Esas palabras eran como un ominoso presagio a toda mi alegría de los últimos tiempos. Me sentí helado, sin fuerzas.

—Qué extraño será para ti, hermano —dijo—. Viajarás hacia un lado y hacia otro, y llegará un momento en que te volverás para decirme: “Enkidu, ¿ves el elefante en la marisma?” “Enkidu, ¿debemos escalar las murallas de la ciudad?” Y yo no te responderé. No estaré a tu lado. Tendrás que hacer todas esas cosas sin mí.

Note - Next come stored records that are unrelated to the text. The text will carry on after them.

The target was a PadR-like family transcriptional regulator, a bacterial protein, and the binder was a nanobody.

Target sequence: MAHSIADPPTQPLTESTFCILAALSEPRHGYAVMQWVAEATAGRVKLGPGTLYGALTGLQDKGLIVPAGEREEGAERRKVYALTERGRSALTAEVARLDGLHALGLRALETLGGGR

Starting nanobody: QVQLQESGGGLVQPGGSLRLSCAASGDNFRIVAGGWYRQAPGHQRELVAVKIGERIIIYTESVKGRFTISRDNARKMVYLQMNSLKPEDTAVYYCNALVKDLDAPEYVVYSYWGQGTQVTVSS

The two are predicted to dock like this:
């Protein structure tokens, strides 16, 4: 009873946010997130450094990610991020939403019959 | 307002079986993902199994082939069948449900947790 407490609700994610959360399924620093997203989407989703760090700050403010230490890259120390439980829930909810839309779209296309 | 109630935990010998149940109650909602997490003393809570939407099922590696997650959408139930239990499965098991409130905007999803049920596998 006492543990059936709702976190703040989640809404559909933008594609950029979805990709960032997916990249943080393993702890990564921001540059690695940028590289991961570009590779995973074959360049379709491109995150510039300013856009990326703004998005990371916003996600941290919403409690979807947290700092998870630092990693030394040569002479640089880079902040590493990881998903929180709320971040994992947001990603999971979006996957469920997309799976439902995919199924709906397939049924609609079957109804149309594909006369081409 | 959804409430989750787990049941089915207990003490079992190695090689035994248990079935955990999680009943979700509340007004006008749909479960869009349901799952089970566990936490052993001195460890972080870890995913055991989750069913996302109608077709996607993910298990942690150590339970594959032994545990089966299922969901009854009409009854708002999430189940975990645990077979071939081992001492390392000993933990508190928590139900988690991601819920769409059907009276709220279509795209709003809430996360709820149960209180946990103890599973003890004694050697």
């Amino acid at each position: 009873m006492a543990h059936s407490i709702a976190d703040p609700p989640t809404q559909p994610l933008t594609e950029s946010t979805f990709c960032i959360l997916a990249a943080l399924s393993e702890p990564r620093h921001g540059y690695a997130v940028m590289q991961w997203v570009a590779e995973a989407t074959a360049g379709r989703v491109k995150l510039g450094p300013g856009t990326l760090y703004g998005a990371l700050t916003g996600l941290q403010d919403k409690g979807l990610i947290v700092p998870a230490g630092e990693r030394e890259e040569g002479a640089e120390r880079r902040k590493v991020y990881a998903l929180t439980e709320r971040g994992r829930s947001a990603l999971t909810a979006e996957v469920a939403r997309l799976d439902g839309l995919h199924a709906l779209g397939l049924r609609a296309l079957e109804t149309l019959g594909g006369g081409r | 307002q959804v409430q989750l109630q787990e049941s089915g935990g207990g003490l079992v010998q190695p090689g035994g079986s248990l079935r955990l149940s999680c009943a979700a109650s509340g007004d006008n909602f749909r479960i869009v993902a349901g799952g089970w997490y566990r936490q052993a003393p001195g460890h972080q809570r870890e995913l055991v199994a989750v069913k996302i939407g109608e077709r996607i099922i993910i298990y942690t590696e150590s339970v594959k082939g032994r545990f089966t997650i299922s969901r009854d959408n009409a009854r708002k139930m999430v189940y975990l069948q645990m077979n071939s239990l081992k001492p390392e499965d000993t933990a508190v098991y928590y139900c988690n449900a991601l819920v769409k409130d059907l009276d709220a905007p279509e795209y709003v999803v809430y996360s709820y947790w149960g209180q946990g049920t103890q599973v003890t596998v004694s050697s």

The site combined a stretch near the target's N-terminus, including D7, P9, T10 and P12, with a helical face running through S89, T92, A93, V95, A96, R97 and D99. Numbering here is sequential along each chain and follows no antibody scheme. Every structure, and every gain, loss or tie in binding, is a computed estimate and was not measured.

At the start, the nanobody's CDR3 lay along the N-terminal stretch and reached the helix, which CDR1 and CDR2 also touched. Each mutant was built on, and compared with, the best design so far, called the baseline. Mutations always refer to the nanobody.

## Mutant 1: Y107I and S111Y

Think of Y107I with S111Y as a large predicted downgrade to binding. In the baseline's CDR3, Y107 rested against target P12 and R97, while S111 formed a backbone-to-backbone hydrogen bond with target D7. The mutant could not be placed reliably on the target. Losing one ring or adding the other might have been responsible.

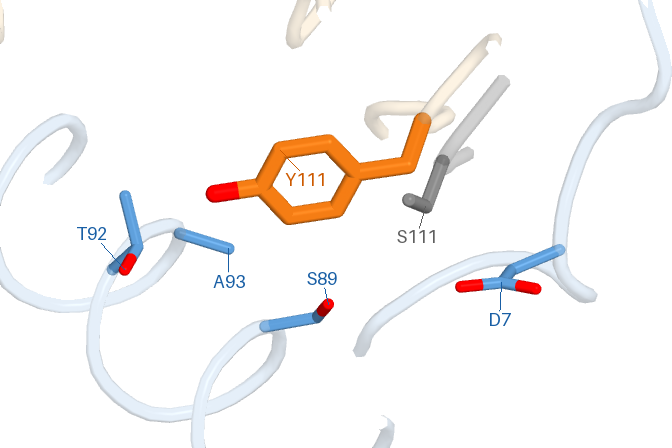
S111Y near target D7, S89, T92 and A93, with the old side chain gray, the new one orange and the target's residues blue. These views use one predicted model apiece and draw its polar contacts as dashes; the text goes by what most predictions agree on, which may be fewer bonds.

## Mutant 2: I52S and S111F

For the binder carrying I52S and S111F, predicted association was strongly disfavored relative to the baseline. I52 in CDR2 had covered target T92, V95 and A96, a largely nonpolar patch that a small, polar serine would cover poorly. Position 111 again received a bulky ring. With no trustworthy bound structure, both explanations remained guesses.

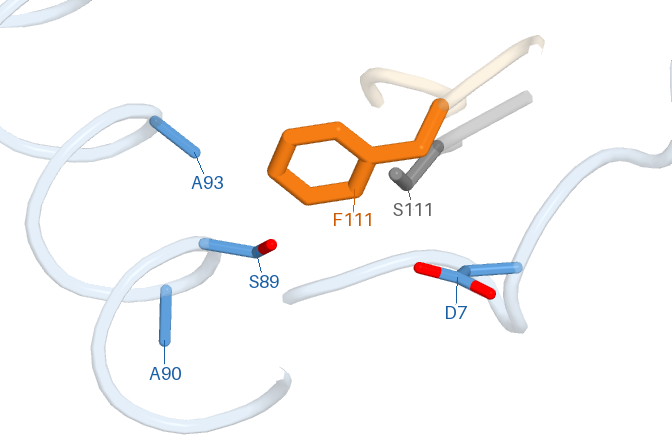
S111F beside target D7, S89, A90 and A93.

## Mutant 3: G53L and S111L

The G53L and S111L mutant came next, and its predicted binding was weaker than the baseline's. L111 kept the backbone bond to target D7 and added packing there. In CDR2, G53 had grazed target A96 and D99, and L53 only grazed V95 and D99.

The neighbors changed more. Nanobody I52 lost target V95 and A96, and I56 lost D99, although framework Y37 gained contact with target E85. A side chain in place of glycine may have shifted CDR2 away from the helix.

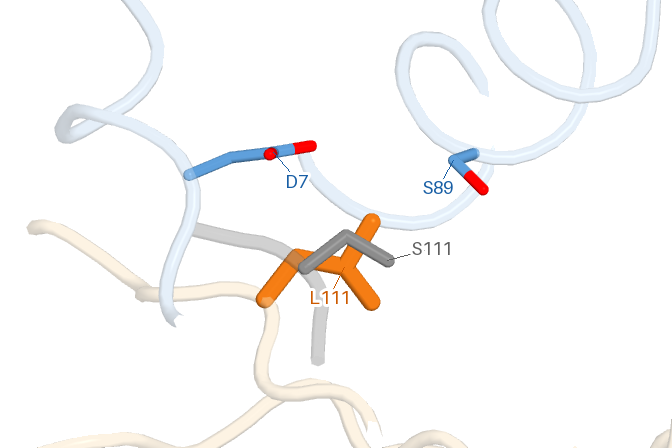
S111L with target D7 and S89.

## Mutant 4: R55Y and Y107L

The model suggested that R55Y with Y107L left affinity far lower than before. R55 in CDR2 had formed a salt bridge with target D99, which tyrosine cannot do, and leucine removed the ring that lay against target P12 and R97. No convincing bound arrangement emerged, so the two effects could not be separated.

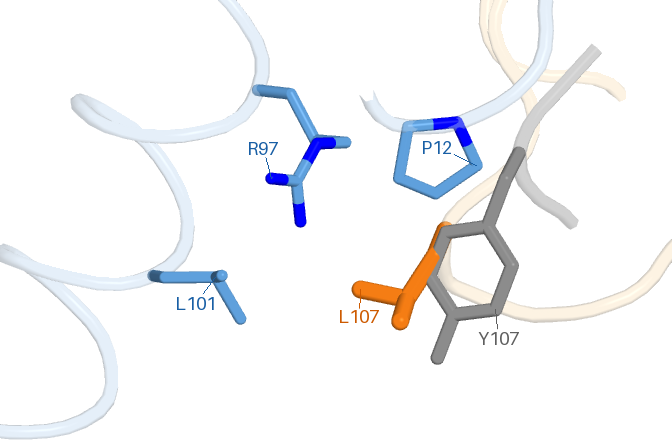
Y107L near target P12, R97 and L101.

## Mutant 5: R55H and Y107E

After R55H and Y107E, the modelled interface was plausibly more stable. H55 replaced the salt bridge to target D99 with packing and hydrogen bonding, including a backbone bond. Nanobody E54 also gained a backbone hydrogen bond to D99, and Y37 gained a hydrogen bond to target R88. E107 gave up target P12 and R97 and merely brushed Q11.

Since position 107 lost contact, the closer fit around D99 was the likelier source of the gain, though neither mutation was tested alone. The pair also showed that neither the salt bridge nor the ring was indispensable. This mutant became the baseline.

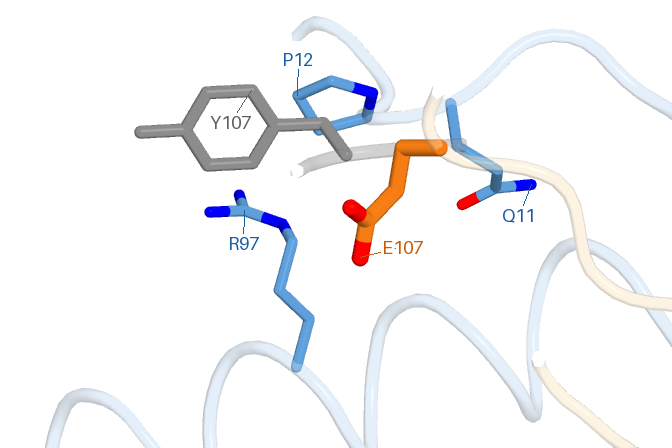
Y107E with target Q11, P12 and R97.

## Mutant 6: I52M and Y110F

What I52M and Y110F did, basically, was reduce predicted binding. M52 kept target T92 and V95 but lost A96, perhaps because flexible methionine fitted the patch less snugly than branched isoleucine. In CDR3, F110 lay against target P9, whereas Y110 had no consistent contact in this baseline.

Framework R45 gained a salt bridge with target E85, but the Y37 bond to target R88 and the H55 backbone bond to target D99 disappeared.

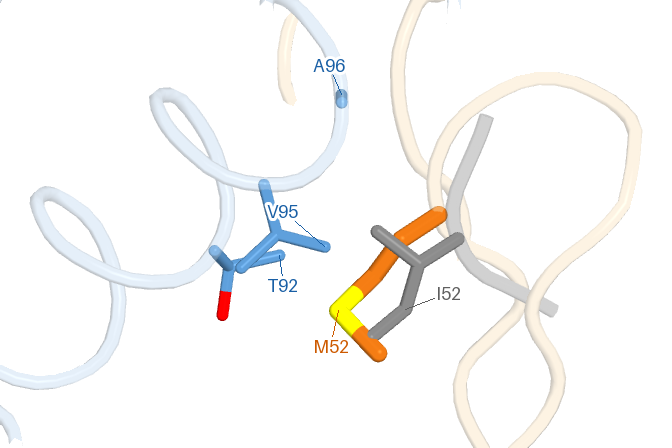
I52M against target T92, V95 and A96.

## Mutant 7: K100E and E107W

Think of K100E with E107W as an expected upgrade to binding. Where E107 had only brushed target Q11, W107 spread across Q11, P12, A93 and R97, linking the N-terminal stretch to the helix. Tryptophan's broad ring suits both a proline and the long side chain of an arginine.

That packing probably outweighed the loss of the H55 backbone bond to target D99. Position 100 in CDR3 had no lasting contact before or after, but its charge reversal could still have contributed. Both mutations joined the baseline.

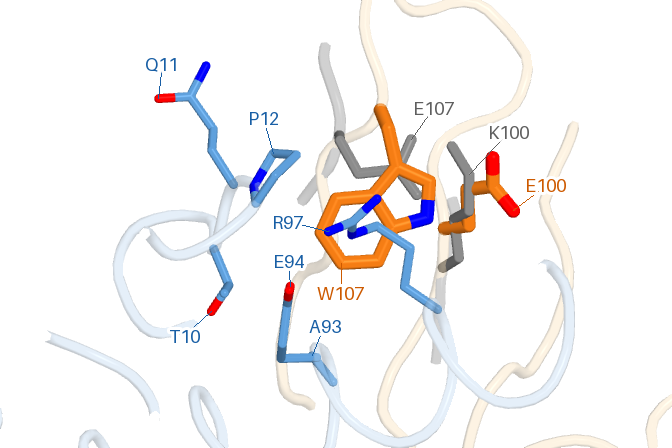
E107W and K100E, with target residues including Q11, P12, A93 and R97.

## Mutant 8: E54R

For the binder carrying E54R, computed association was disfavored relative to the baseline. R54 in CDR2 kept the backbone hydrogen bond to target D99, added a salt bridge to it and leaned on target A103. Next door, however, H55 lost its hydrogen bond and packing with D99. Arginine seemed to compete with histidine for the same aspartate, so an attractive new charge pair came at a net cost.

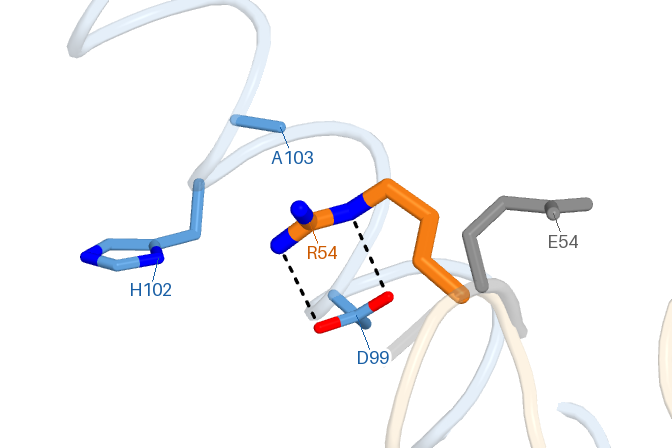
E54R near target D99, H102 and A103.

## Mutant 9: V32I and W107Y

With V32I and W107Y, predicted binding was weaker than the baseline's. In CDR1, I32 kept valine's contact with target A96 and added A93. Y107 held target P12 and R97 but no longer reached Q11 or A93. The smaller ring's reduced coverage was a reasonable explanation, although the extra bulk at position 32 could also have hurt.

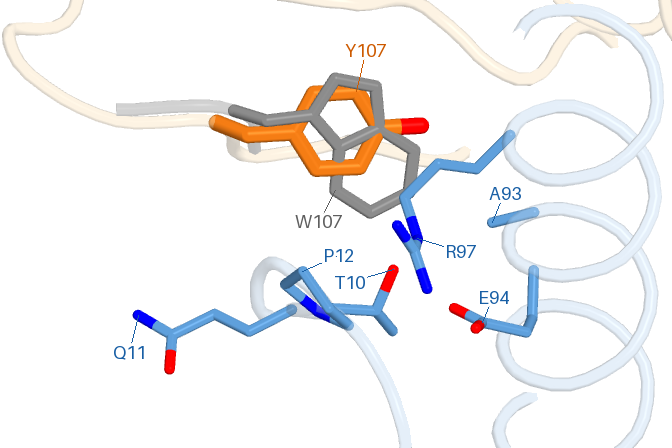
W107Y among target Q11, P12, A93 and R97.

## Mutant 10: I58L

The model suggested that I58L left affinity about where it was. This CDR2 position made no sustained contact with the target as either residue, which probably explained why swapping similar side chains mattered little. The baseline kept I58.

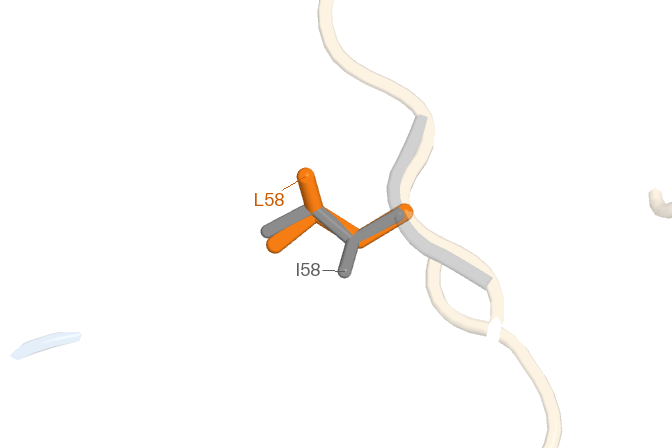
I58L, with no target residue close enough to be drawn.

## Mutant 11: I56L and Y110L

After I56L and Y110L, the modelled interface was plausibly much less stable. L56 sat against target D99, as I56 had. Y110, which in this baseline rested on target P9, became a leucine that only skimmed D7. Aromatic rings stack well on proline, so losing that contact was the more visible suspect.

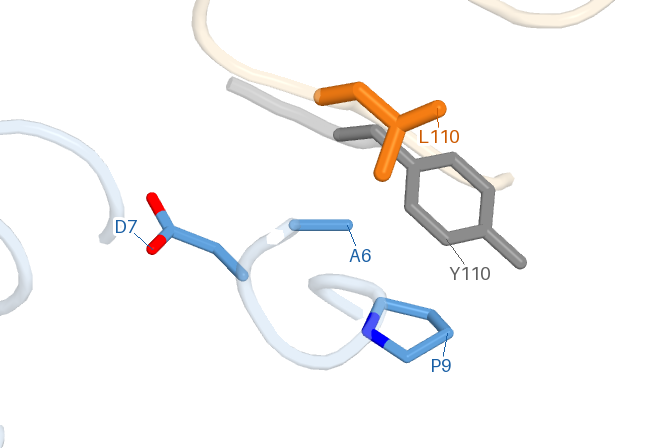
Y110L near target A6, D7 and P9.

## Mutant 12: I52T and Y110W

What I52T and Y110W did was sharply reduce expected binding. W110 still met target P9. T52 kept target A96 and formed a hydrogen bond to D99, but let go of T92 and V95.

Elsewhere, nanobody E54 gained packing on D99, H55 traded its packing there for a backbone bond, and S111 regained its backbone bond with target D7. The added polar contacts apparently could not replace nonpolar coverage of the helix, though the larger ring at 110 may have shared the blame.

Tenía la impresión de que una mano aferraba mi garganta.

—Será muy extraño, sí.

Se irguió un poco más, sentado en la cama, y volvió la cabeza hacia mí.

—Tus ojos parecen distintos hoy. ¿Estás llorando? No creo haberte visto llorar nunca antes, hermano. —Sonrió—. Ahora siento muy poco dolor.

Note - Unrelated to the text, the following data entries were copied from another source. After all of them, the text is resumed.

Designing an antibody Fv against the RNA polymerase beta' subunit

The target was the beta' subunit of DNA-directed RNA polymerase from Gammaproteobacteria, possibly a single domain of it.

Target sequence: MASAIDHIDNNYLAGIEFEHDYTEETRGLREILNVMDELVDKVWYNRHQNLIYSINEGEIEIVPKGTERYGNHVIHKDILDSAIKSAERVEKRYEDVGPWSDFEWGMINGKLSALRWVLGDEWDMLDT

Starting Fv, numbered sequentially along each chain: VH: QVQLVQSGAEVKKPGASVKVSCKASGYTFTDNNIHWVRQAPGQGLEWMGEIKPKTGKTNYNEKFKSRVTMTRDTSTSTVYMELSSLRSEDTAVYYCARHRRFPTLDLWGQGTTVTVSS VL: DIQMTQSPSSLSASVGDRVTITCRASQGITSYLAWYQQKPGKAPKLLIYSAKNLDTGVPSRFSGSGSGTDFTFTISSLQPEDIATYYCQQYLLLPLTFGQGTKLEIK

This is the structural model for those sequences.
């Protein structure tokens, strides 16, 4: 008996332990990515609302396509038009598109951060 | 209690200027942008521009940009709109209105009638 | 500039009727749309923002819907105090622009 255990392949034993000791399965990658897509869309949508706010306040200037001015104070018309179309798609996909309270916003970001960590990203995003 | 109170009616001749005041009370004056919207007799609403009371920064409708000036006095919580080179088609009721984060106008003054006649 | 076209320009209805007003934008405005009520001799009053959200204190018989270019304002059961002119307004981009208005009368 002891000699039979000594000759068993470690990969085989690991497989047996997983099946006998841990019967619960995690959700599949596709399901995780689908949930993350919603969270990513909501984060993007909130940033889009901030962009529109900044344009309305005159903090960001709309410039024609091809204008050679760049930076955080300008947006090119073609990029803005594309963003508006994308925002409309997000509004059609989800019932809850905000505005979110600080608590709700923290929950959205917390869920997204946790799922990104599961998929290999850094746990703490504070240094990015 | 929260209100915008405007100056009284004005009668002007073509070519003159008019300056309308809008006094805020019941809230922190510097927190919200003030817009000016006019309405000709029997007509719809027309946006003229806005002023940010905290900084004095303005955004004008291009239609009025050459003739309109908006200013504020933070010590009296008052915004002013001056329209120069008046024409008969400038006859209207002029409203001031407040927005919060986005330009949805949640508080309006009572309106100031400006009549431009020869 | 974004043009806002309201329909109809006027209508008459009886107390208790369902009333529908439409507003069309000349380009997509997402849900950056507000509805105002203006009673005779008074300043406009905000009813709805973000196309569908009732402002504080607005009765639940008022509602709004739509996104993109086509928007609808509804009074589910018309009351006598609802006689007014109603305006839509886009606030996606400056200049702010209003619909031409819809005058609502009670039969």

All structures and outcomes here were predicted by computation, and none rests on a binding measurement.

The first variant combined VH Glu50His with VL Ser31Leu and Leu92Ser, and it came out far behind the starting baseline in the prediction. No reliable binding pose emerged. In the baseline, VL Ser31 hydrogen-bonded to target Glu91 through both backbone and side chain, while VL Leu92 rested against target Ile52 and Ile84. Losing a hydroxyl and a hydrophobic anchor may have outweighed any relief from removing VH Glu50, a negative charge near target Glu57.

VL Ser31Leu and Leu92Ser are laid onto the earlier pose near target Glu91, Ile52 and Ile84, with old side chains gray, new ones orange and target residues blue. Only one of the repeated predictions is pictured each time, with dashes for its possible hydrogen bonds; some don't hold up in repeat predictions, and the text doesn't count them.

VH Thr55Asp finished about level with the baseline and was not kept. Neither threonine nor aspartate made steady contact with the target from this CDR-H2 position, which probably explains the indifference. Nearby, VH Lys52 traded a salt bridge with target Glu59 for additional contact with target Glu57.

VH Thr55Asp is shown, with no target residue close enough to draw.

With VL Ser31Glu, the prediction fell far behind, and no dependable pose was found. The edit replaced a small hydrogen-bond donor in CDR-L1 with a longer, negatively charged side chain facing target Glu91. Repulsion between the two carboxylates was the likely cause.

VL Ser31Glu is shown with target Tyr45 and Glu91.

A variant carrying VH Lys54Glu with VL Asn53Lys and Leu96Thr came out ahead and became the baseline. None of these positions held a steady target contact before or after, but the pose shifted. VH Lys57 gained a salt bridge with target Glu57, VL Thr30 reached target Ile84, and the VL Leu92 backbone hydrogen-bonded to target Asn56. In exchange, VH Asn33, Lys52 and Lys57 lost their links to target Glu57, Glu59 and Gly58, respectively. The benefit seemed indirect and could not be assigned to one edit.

Asentí. Sabía por qué. El pesar me abrumó como un peso de piedra.

Luego su sonrisa se borró de su rostro, y con una voz sombría y dura dijo:

—¿Sabes lo que más lamento, hermano, aparte de tener que dejarte solo? Lamento que por culpa de la maldición de la gran diosa deba morir de esta forma tan vergonzosa, en mi cama, yéndome lentamente. El hombre que cae en batalla muere una muerte feliz: pero yo debo morir en la vergüenza.

Eso no me importaba tanto como parecía importarle a él. Lo que me abrumaba en aquellos momentos no tenía nada ver con detalles tan delicados como la vergüenza y el orgullo. Aunque él seguía con vida, sufría ya su pérdida. No me importaba cómo o cuándo o de qué manera había sido infligida aquella pérdida.

—La muerte es la muerte, venga como venga —dije, encogiéndome de hombros.

—Me hubiera gustado que viniera de una forma distinta —dijo Enkidu.

No pude decir nada. La muerte lo había aferrado, y los dos lo sabíamos, y las palabras ya no podían alterar nada. El sacerdote-barú Namennaduma lo había sabido desde un principio, y había intentado decírmelo, pero en mi ceguera no había querido ver la verdad. La muerte había caído sobre Enkidu; y Gilgamesh el rey era impotente de hacer nada contra ella.